屋子里陷入了长久的死寂。只有宋晚秋压抑的抽泣声,和三个汉子粗重的呼吸声。
一段尘封了两年的血泪史,在这个寒冷的初春夜里,终于被补上了最关键的一块拼图。沈烈第一次知道,他那个铁骨铮铮的大哥,在最后突围的那段路上,身边竟然还跟着一个手无寸铁的战时女医护。
但是。
作为老兵,作为情报军官。即便情感上已经完全相信了,但理智却告诉他们,还差最后一样东西。

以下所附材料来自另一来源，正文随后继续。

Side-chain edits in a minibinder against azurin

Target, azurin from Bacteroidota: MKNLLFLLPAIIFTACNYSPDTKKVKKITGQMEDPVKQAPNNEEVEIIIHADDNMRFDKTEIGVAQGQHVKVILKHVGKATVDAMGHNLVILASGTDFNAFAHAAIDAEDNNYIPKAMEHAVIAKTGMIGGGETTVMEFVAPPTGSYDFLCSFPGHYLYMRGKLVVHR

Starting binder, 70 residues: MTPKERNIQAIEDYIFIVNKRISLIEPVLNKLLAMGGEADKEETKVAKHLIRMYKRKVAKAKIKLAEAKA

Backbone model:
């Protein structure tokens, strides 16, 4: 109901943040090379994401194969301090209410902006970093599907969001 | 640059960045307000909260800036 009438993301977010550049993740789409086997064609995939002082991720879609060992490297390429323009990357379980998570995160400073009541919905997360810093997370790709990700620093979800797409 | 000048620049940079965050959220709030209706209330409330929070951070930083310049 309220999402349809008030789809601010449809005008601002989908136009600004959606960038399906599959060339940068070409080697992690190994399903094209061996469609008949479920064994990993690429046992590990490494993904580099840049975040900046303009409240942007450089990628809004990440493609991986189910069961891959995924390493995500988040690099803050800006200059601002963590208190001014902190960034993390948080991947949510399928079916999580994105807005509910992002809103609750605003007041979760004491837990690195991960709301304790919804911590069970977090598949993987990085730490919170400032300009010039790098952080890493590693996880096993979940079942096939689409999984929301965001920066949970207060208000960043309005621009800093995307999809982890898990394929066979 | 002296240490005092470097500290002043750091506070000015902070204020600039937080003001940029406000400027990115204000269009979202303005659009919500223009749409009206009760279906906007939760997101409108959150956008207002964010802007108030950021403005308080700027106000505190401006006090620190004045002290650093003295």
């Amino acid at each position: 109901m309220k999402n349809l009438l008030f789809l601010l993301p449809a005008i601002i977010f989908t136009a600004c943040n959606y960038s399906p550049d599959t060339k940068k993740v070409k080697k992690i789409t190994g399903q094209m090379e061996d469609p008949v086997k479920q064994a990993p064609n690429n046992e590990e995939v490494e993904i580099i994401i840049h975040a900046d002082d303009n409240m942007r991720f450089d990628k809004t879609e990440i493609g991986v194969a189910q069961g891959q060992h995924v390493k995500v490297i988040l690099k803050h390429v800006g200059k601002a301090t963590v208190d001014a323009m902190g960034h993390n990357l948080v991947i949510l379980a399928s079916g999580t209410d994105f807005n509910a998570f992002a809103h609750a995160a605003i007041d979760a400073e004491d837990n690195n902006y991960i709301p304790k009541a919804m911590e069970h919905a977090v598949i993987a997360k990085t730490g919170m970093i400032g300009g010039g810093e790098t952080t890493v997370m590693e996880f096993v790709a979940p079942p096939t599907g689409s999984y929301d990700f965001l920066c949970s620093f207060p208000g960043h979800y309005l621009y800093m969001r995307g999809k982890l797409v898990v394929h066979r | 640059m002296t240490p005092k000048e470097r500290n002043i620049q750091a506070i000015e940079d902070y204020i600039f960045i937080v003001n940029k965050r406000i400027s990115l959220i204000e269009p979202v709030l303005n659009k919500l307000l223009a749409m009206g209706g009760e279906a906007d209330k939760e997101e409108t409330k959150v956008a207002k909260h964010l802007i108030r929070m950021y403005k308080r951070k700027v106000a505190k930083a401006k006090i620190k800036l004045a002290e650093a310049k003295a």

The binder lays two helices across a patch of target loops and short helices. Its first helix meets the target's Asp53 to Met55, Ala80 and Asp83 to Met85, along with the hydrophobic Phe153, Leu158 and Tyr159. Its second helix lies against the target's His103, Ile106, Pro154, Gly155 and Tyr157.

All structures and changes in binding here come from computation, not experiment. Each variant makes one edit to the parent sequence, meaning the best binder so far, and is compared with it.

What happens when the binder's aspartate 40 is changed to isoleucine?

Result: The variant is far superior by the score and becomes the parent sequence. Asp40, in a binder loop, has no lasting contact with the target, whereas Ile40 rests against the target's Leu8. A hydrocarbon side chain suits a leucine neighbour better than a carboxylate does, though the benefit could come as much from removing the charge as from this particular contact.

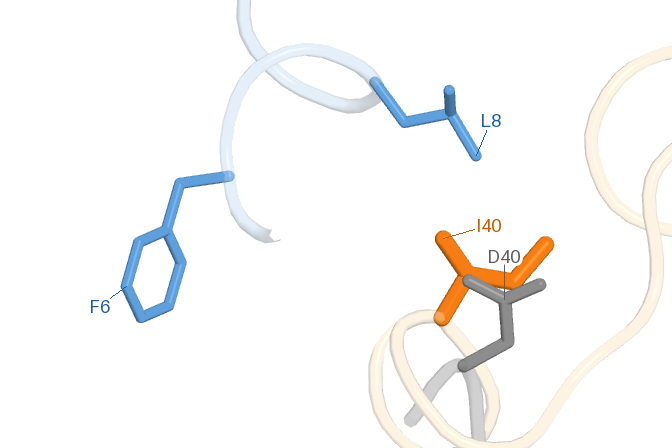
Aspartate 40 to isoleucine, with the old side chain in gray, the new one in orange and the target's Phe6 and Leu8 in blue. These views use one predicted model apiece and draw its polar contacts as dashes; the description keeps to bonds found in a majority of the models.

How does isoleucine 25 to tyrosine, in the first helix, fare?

王连长曾经托张铁石给沈烈带过一句话。那句话,沈烈到现在都记得清清楚楚——认这道疤错不了。
此时,王连长擦干了眼泪,深深地吸了一口气。
他走到宋晚秋的面前,突然立正,敬了一个极其标准的军礼。
嫂子。
王连长放下手,目光灼灼地看着她。
您刚才说的那些,全都没错。连副营长的衣服和枪都对得上。
但是,当年那场突围,场面太乱。任何一个在旁边路过的人,或者暗中盯着咱们的汉奸,都有可能看到这些外在的细节。
王连长的声音在颤抖,但他必须问出这最后一句话。
十二号那天夜里,过江之前。沈副营长说,天太黑,人太乱,队伍随时会打散。
为了防止大家在夜里走散后被敌人冒充,也为了让活下来的兄弟以后能互相认亲。沈副营长,用刺刀,给我们所有准备过江的弟兄,在身上留了一个自己人的暗记。
王连长死死地盯着宋晚秋。
嫂子。如果您当时真的在副营长身边。您,有没有这个暗记?
气氛,在这一刻瞬间凝固到了冰点!
张铁石连大气都不敢喘。
沈烈更是死死地咬着牙,一双眼睛紧紧地锁定在宋晚秋的身上。
这是当年生离死别时,定下的生死契约!这是一道除了那八十二个活人,没有任何外人知道的绝密印记!
宋晚秋没有说话。
她停止了抽泣。
她缓缓地,站起了身。
在三双通红的眼睛的注视下,宋晚秋伸出了左手。她用右手捏住左边棉袄的袖口,一点,一点地,将袖子向上卷了起来。
一直卷到了小臂的上方。
然后,她将左手的手腕内侧,翻转过来,借着桌上那盏昏黄的煤油灯的光亮,平伸到了沈烈、王连长和张铁石的面前。
在那白皙、纤细,却布满了生活操劳痕迹的手腕内侧。
赫然印着一道浅浅的、却无比清晰的,月牙形的旧疤!
在看到那道月牙形伤疤的瞬间,王连长和张铁石双腿一软,竟然同时红着眼眶,单膝跪倒在了地上!
嫂子!
张铁石这个铁打的汉子,像个受了委屈的孩子一样嚎啕大哭起来,认这道疤错不了!是咱们的人!是咱们特务营的人啊!
而此时的沈烈。
他看着那道月牙形的旧疤,脑子里就像是刮起了一场十二级的飓风!
无数个画面在他的脑海里疯狂地闪回。
就在几天前,城东门外。
宋晚秋初到黄陂县,在城东门外下了马车,和宋晚晴抱头痛哭。当时,沈烈就站在几步开外。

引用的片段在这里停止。